● The task
Return the data below exactly, but only from the line containing "The target sequence" through the line containing "Predicted complex (target, then", with both of those lines included.

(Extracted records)
⟨

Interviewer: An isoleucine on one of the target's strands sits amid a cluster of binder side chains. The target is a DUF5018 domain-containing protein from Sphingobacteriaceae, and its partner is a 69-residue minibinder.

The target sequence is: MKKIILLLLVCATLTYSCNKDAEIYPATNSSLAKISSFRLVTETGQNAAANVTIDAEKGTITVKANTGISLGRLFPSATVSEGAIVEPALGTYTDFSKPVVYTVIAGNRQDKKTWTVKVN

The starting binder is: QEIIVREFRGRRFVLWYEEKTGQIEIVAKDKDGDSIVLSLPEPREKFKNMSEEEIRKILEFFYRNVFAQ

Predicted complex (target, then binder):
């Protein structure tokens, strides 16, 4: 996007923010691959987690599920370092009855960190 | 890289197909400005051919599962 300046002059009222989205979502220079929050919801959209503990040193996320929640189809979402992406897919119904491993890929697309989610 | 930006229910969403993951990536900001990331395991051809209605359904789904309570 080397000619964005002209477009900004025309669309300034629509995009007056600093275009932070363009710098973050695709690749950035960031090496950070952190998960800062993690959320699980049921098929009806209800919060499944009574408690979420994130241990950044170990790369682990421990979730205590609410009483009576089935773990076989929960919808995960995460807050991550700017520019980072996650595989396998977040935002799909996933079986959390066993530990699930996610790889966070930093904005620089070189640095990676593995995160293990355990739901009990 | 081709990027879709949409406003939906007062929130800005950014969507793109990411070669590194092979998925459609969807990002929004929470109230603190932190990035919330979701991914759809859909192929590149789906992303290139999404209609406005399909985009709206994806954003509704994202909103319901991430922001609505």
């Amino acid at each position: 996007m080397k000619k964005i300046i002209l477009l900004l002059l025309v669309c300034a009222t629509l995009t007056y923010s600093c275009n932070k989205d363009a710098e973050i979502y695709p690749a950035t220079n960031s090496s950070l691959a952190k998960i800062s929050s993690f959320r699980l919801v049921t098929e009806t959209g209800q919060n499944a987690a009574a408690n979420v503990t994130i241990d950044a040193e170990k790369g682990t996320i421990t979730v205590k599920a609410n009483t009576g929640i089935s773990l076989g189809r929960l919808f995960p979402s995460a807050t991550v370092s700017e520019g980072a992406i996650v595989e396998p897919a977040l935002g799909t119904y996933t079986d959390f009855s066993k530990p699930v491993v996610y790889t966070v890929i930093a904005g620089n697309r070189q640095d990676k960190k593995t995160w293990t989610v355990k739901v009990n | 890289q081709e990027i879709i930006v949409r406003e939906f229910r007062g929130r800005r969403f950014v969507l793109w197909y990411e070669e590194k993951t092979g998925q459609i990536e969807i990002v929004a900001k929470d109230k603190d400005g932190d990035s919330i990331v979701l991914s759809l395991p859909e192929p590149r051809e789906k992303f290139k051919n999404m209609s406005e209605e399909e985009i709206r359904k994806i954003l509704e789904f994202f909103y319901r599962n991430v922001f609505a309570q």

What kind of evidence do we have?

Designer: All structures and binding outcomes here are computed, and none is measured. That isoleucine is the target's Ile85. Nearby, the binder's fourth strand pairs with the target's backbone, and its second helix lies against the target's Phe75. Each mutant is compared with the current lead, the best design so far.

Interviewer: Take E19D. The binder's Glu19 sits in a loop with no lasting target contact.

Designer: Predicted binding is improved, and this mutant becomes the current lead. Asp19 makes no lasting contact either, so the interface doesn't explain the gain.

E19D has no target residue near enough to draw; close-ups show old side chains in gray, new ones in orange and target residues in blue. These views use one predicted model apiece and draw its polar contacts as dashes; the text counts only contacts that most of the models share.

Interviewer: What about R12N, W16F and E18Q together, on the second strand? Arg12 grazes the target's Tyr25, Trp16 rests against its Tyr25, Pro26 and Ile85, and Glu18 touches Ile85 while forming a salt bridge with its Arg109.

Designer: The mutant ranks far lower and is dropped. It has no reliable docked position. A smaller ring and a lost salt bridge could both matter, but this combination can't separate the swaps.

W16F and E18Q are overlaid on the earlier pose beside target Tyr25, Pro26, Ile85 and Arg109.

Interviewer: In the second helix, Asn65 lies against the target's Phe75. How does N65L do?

⟩

● Worked solution
The target sequence is: MKKIILLLLVCATLTYSCNKDAEIYPATNSSLAKISSFRLVTETGQNAAANVTIDAEKGTITVKANTGISLGRLFPSATVSEGAIVEPALGTYTDFSKPVVYTVIAGNRQDKKTWTVKVN

The starting binder is: QEIIVREFRGRRFVLWYEEKTGQIEIVAKDKDGDSIVLSLPEPREKFKNMSEEEIRKILEFFYRNVFAQ

Predicted complex (target, then binder):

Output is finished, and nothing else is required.